Friday, January 07, 2005

On "why bad things happen to good people"

Coming back to the subject of God's goodness, tragedy and unpleasantness, etc., I'd like to offer some thoughts from my own experience.

I cannot claim to have had anything so tragic happen to me as what has recently happened to many millions living in souteast Asia as I write this. However, I have had a fleeting taste of my own mortality this past year (enduring the "joys" of being diagnosed and treated for testicular cancer), besides also losing my mother-in-law to an untimely death while I was undergoing treatment for my illness.

Besides the other stresses and hardships I ordinarily go through (and which most of us do at one time or another), I think I can safely say, without being filled with a conceited false confidence, that how we fare with such things is entirely based on our outlook. On the whole I've faired well, emotionally/mentally, precisely because of my outlook on life.

While religiously speaking I am quite uncertain, and while my normal habits/vices would hardly fit the mould of say, a Marcus Aurelius or Epictetus, my basic outlook is essentially Stoic, particularly as far as the "inevitability" and acceptance of things is concerned (even if I cannot account for their "meaning" or "purpose", as much as I'd like to.)

On the surface there are many hard things we will all be faced with...and should they visit us, indulging in self pity will do no good whatsoever. I can honestly say that through my whole bout with my recent illness, I never once asked "why me" - I'd always said to myself prior to this sickness that those who ask such a question are infuriating...I guess I was not full of hot air. Really, why not us? We rarely ask this when fortune heaps a bounty upon us, do we?

When shit happens, there is nothing you can do but either deal, or lay down and die (literally, or spiritually, or both.) Suffering in various forms is inevitable, discomfort is inevitable, and most importantly of all, death is inevitable. I cannot promise you anything friend, but this - you will die, and in the grand scheme of things (whether relative to the entire length of the age providence will grant to mankind, or even more so relative to the age of this world and universe - never mind in the sight of eternity!) the span of your years will not even constitute a drop in the bucket. Rationally, reasonably, we're not given any other choice but to accept all of this - and it is better for us, if this acceptance is heartfelt, as it provides genuine serenity.

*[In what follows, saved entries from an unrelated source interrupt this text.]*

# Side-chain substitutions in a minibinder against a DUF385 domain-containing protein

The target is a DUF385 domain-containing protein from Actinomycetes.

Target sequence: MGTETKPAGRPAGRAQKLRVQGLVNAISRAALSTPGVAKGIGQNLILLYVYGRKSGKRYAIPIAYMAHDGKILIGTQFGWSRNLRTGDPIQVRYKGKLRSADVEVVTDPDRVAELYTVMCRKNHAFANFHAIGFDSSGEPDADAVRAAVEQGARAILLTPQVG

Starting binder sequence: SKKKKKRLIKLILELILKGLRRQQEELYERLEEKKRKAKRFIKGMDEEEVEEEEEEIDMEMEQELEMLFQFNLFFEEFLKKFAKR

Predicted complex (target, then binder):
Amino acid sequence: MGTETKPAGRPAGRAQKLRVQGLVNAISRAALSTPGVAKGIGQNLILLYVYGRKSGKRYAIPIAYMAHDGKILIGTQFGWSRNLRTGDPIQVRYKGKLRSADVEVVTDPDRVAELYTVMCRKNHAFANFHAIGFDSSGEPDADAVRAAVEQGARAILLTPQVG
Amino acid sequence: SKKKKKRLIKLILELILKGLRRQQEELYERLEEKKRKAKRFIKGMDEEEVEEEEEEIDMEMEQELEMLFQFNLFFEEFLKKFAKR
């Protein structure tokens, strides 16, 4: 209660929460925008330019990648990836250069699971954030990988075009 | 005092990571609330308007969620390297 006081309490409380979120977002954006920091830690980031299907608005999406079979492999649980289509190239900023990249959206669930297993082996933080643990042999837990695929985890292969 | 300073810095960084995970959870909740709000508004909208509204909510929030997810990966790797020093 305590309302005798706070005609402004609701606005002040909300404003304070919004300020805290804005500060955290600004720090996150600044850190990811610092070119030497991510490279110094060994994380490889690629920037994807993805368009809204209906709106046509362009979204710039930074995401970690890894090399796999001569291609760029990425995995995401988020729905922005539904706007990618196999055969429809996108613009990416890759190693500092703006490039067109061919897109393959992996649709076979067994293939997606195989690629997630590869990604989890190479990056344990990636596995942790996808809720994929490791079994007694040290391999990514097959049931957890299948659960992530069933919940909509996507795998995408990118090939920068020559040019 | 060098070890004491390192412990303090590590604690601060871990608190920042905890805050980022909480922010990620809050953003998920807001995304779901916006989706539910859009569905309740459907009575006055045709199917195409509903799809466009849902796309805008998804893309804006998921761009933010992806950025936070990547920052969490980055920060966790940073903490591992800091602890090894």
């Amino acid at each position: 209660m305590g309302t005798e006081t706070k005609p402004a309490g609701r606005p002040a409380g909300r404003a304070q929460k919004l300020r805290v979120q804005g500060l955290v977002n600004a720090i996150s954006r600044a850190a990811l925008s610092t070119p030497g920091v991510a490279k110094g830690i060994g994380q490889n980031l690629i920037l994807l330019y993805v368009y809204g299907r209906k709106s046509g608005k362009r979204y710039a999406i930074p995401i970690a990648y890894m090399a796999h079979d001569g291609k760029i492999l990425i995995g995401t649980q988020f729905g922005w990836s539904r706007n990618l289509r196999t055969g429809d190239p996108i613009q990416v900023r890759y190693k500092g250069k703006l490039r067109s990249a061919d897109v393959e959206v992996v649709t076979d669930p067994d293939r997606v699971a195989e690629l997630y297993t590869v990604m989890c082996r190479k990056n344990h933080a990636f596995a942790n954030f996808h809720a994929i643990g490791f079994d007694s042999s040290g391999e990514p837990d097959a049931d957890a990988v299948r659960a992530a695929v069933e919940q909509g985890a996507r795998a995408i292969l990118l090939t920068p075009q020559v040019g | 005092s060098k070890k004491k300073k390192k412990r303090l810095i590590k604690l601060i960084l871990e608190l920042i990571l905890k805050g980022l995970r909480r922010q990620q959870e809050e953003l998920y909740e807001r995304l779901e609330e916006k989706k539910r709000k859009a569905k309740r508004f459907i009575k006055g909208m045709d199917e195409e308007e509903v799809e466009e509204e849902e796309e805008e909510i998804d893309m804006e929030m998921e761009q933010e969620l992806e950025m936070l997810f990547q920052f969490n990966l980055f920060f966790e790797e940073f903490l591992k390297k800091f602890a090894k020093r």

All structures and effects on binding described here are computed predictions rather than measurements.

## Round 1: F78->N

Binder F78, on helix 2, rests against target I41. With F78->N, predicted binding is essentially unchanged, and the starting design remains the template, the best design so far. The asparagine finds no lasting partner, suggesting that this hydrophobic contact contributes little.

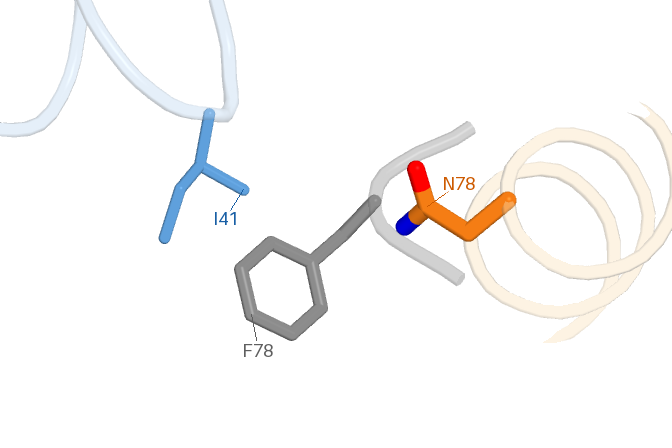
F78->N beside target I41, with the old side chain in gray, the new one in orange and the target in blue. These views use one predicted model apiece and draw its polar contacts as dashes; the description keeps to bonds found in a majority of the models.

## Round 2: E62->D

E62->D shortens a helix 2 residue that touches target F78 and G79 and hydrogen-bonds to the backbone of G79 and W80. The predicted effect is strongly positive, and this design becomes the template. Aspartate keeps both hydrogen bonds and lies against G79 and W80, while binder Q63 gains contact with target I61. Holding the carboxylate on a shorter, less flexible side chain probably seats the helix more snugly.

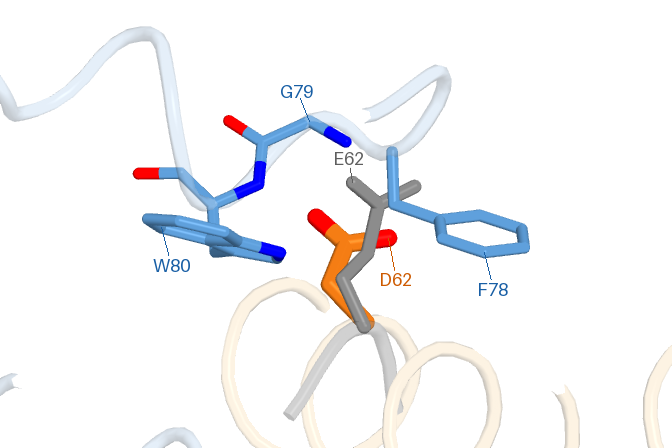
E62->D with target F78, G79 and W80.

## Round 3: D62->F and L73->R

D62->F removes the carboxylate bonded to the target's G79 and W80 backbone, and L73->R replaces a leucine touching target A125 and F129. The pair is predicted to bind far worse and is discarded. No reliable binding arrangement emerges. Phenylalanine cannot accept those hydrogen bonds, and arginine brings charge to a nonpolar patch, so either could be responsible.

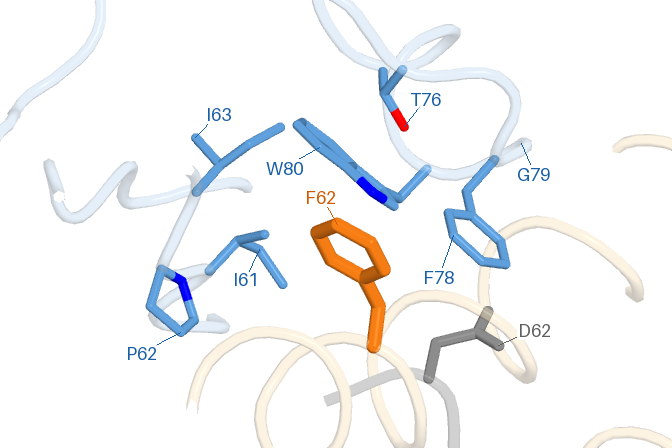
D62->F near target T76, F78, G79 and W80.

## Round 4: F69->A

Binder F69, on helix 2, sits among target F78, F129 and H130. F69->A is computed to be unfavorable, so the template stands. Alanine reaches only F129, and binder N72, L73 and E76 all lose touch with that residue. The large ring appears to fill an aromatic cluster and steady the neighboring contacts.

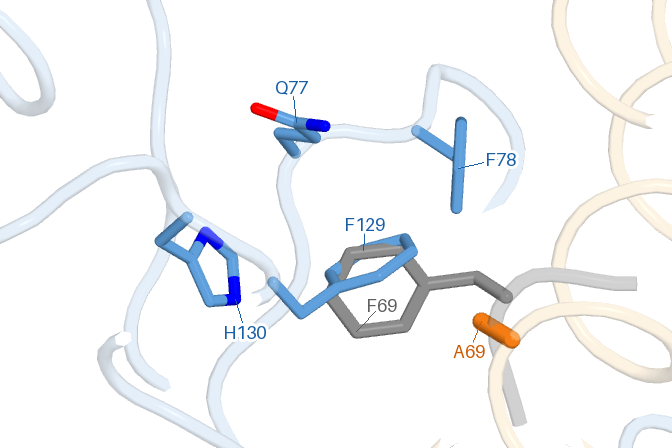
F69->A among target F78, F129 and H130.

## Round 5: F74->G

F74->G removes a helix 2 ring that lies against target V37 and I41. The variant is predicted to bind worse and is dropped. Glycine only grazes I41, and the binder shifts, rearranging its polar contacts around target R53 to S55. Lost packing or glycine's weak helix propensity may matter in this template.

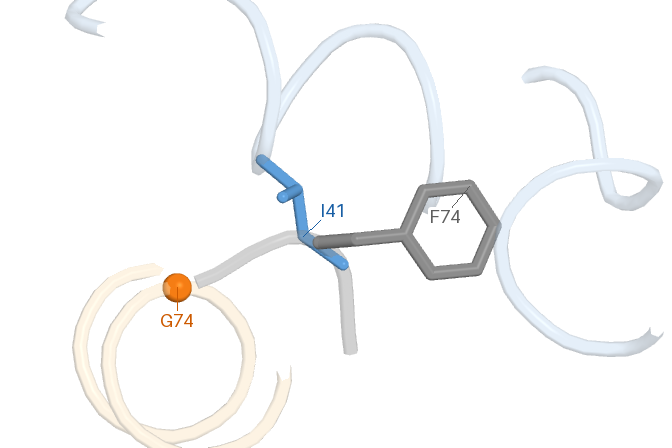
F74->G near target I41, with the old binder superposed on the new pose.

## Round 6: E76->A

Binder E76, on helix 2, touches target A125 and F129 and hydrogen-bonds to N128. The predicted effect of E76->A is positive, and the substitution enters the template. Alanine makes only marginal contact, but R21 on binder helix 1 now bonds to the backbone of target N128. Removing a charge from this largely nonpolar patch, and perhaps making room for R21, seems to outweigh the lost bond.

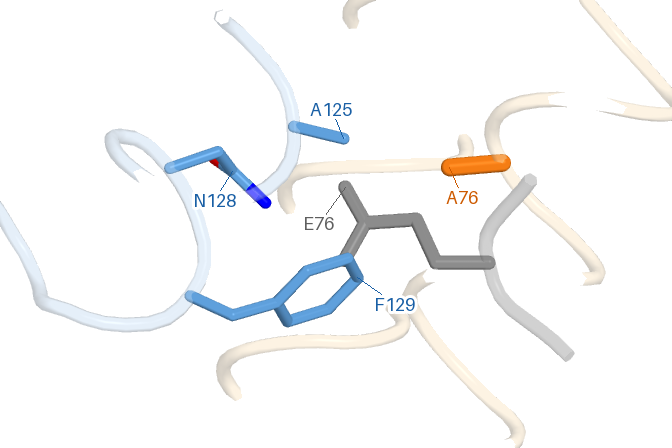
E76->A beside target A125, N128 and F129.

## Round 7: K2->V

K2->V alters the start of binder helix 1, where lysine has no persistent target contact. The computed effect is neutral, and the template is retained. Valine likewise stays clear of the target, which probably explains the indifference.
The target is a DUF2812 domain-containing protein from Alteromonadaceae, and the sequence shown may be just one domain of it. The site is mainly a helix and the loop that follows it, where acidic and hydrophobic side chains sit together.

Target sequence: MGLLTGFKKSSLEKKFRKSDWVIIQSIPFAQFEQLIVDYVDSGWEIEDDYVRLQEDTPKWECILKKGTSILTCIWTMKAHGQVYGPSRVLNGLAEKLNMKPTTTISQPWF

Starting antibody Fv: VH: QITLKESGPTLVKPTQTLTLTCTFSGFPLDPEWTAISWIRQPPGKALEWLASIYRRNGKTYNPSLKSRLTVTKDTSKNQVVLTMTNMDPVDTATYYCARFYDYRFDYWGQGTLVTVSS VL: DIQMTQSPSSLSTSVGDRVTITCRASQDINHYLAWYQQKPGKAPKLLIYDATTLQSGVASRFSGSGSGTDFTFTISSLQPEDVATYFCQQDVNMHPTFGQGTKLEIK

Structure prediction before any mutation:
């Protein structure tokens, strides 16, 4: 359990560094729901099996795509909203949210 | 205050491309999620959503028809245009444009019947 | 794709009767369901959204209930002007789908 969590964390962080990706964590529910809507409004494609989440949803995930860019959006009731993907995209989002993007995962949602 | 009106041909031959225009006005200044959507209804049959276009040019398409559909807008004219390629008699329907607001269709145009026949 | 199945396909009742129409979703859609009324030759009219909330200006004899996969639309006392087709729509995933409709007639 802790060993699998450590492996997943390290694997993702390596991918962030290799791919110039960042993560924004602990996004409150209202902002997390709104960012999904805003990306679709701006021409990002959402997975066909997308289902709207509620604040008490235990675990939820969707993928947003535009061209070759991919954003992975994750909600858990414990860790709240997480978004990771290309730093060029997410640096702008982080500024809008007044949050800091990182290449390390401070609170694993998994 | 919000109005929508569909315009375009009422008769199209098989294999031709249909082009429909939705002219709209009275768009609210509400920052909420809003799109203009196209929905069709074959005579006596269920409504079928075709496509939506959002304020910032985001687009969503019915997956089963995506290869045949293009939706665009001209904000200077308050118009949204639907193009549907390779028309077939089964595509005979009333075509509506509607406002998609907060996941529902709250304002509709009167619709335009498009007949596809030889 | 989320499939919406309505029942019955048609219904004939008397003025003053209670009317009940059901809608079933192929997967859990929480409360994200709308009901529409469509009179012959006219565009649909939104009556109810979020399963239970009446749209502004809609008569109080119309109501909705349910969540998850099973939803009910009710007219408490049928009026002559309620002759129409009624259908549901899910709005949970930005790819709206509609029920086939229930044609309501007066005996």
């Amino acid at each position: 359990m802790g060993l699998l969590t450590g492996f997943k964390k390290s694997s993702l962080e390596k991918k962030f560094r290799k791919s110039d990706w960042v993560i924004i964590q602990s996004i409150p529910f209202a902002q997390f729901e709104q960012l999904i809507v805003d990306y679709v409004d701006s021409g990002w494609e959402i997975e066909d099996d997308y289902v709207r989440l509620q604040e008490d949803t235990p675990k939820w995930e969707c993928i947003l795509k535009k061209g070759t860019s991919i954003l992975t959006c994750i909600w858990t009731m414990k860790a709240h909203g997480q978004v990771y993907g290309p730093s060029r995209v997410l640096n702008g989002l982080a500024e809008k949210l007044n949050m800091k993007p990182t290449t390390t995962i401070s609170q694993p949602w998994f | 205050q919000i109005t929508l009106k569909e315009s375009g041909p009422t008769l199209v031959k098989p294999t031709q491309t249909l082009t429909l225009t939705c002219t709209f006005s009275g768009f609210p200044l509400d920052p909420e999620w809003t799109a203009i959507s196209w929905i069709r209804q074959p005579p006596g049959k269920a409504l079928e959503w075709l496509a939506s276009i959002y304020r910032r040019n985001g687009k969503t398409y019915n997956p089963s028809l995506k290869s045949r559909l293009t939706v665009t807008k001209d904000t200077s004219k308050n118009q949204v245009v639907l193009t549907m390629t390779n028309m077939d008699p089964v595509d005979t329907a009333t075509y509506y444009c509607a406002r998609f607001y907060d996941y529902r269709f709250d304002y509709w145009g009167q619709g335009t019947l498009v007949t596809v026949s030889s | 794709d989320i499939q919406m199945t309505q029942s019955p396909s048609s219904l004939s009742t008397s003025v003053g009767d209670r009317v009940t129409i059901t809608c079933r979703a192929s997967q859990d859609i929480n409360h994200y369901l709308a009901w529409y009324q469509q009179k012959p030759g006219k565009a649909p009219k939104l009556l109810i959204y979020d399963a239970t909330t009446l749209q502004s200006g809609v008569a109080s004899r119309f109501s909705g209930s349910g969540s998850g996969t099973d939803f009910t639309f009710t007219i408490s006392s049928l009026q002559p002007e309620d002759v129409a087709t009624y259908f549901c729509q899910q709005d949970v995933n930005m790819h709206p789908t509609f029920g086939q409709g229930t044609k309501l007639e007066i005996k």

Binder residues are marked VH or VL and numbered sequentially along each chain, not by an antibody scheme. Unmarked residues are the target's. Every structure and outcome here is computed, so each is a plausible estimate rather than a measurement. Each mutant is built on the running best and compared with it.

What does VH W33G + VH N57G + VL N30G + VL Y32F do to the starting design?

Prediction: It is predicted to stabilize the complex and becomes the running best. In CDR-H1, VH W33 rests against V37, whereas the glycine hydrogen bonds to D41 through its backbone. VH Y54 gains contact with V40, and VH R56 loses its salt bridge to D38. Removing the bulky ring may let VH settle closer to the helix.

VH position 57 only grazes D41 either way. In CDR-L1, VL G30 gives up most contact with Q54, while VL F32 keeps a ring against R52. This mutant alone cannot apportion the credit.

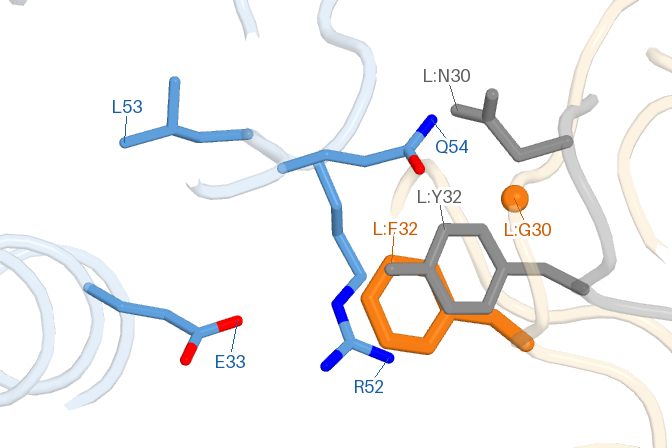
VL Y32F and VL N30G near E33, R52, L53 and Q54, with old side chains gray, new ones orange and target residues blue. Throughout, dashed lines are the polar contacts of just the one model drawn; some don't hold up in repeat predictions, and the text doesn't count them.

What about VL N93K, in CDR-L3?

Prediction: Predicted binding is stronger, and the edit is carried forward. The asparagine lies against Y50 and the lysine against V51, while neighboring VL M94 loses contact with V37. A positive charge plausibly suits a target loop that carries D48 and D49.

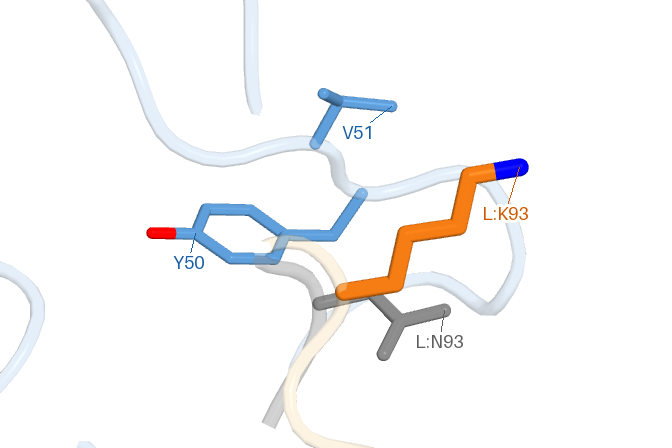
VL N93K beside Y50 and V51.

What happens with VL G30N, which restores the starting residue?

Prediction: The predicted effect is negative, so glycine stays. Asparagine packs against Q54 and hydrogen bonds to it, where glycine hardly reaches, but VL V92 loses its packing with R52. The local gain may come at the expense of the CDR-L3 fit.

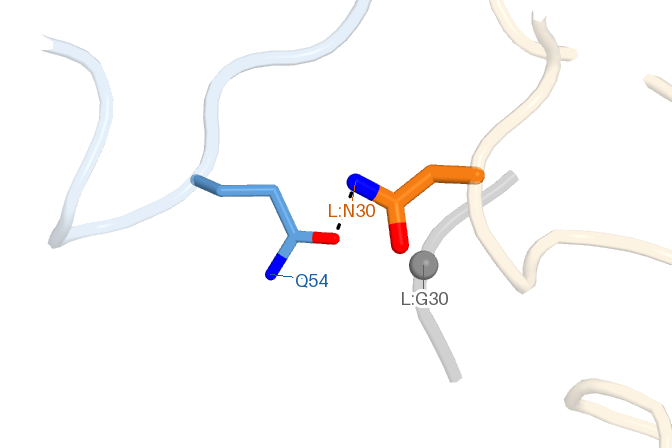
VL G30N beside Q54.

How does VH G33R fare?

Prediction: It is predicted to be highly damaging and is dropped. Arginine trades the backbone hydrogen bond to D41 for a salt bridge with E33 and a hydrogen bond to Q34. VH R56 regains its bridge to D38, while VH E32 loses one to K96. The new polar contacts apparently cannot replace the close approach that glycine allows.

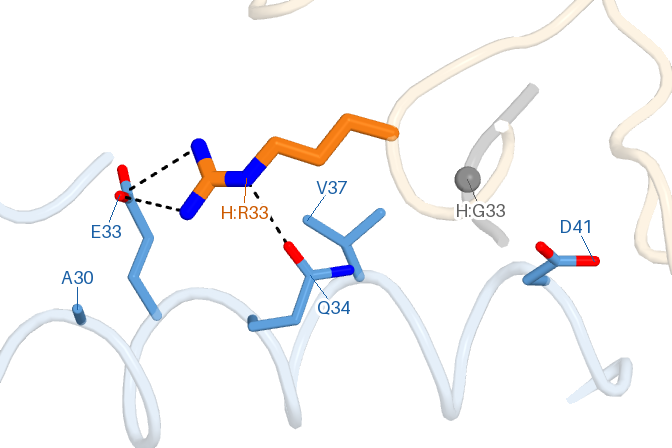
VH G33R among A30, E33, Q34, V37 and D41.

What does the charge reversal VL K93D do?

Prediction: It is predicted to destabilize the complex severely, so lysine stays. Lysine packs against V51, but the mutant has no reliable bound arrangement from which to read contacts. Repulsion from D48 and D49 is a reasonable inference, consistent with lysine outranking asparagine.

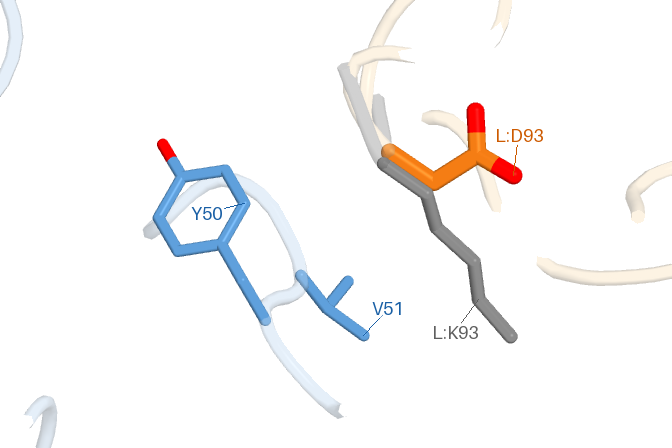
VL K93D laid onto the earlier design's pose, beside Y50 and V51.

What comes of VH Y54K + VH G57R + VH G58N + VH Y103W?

Honestly, I don't have the nerve to complain about my recent illness. Ok, so I got one of my stones cut off. Yes, a little humiliating (though I certainly could use more humility)...but having had to go for radiation therapy at the local cancer treatment centre, I had a chance to see people younger and far sicker than myself on a daily basis. I would be ashamed with myself if I did more than shed a few tears of brief anxiety, having seen so many young, beautiful people so incredibly ill.

Now, my grandmother is in her last stretch... she's lived a full, "long" life but her health is declining fast. It will make me sad to be separated from her, but this is how life is. We can only make the choice to do the best we can in light of it.

While I'm not sure I look at feeling and emotion so contemptuously (I can't take apatheia that far), I found much value in Marcus Aurelius' masterpiece, The Meditations. I think some parts of it would also be of value for those agonizing over existential questions or endemic agnosticism.